- Founder: Francis Parker Yockey Guy Chesham John Anthony Gannon
- Founded: 1948
- Dissolved: 1954
- Split from: Union Movement
- Ideology: Pan-European nationalism Third Position Anti-Americanism Anti-Zionism Neo-Nazism
- Political position: Far-right

= European Liberation Front =

British neo-fascist organization

The European Liberation Front (ELF) was a neo-Nazi, pan-European nationalist group that split from Oswald Mosley's fascist Union Movement in 1948. Its founder was Francis Parker Yockey, alongside Guy Chesham and John Anthony Gannon. It issued a manifesto called The Proclamation of London, written by Yockey.
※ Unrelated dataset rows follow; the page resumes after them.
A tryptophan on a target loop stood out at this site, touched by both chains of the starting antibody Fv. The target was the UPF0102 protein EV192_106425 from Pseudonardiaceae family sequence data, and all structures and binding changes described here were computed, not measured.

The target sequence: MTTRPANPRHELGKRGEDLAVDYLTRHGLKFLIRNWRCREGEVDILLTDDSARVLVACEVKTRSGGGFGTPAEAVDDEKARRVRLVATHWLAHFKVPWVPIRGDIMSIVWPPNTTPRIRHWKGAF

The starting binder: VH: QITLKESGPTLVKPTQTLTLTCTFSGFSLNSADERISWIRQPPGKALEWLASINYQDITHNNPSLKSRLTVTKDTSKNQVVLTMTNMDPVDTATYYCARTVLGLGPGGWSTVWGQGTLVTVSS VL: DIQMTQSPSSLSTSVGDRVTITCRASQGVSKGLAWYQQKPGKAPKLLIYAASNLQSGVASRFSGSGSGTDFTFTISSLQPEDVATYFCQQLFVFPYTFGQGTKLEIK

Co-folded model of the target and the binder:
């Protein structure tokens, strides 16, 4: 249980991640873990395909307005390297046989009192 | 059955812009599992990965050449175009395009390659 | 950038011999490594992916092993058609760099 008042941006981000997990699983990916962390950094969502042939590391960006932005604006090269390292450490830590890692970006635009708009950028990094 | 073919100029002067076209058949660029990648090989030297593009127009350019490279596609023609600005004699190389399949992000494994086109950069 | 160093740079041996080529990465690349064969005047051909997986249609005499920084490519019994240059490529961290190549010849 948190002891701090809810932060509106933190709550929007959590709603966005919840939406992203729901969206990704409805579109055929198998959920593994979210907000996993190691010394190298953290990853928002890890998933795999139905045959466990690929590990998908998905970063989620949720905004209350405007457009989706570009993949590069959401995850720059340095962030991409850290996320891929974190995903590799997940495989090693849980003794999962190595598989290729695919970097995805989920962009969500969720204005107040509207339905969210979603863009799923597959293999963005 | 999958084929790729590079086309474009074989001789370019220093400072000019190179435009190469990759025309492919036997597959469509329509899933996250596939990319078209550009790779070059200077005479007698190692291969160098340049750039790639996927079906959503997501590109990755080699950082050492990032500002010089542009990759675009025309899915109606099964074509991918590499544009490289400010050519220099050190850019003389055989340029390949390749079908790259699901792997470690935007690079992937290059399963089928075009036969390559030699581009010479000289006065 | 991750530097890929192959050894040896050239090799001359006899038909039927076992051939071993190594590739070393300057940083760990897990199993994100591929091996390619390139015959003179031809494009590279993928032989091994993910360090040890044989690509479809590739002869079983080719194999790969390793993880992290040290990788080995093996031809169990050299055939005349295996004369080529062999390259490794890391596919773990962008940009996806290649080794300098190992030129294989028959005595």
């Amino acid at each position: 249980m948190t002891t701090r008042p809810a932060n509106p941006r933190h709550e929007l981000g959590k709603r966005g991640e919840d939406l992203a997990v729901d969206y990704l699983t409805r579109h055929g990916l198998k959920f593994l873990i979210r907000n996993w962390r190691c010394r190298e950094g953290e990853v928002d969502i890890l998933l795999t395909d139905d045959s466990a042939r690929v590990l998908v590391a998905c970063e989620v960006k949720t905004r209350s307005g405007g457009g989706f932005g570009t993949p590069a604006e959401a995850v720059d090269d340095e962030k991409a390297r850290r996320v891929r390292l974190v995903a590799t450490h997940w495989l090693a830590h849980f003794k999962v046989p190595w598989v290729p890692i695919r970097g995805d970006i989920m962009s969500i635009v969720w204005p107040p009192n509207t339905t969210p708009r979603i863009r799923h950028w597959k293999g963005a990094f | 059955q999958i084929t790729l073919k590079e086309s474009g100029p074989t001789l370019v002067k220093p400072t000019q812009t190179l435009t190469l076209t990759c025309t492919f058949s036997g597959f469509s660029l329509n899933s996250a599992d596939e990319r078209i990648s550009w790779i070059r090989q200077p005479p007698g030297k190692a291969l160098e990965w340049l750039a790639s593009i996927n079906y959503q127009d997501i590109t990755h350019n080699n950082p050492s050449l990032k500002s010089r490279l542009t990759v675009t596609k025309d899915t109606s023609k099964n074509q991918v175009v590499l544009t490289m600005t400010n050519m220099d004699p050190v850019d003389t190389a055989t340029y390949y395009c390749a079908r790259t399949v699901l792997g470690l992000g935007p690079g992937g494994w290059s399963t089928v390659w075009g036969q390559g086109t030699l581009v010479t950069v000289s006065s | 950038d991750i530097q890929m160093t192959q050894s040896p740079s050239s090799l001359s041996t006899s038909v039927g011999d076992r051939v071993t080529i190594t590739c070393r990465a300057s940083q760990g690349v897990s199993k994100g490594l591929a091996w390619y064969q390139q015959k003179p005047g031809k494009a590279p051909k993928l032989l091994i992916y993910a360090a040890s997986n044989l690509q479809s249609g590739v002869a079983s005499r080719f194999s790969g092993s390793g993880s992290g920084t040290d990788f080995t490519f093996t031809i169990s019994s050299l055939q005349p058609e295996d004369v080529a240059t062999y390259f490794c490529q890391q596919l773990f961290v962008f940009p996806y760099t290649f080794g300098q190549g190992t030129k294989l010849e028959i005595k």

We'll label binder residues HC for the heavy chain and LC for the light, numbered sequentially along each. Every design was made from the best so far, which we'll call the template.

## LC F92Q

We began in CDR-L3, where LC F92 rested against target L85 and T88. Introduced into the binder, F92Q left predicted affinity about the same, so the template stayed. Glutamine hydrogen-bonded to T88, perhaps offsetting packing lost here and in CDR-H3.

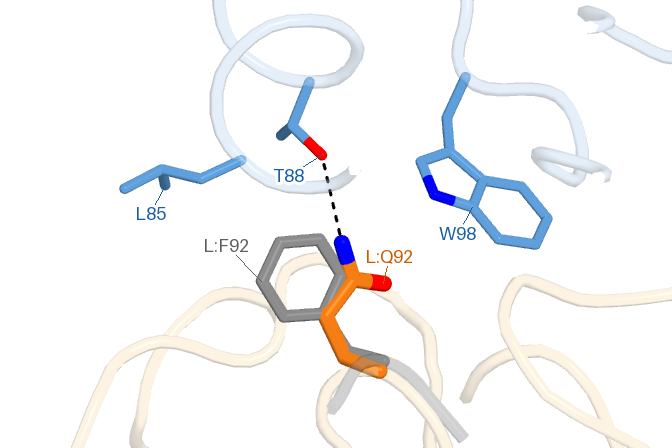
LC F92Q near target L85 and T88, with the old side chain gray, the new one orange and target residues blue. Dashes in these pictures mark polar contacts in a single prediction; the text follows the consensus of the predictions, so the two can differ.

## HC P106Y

It lasted until 1954. It would reach a maximum of 150 members

Yockey's domineering behaviour telling Guy Chesham to leave his wife, in Yockey's words "to leave the bitch", and to follow him into Bohemia cost him Chesham´s support.
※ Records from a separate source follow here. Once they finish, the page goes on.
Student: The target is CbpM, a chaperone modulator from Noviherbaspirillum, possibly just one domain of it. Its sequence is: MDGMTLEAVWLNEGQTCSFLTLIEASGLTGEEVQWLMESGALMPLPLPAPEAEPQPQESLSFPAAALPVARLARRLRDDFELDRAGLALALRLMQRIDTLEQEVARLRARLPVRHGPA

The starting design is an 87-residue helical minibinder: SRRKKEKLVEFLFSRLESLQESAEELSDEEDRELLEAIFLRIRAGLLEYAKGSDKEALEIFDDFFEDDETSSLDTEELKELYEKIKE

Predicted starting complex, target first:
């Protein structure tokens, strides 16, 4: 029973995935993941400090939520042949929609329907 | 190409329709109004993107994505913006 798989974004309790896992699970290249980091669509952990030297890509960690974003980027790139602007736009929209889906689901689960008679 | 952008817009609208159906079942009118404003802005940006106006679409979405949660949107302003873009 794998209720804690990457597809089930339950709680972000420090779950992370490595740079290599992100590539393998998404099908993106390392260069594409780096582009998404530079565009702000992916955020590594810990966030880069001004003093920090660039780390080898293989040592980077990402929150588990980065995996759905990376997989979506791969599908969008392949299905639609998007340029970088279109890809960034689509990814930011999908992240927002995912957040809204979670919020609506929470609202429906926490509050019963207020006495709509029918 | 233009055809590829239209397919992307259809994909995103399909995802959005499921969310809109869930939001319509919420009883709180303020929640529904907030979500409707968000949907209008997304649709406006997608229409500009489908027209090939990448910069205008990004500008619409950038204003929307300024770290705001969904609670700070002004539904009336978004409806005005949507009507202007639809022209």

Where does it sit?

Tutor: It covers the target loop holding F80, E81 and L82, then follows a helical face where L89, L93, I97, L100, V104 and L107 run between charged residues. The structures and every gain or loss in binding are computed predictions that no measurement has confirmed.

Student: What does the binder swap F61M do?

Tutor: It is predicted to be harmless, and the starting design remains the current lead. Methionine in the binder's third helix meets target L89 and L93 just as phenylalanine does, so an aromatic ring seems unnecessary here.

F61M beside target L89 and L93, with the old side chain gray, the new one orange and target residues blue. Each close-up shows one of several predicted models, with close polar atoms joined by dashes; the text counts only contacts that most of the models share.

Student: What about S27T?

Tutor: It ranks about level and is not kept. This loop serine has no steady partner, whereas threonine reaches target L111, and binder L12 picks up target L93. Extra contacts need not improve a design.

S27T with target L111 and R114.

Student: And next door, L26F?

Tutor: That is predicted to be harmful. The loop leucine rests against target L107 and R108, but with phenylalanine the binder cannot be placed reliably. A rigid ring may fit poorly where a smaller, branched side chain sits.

Peter Huxley-Blythe was the only notable member of the organization, who had to suspend his participation in the organization due to being drafted into the Korean War.

The organization would publish a pamphlet entitled, The Proclamation of London.

Some point afterwards there was briefly a new organisation, which went by the same name that was created in its inspiration by Christian Bouchet.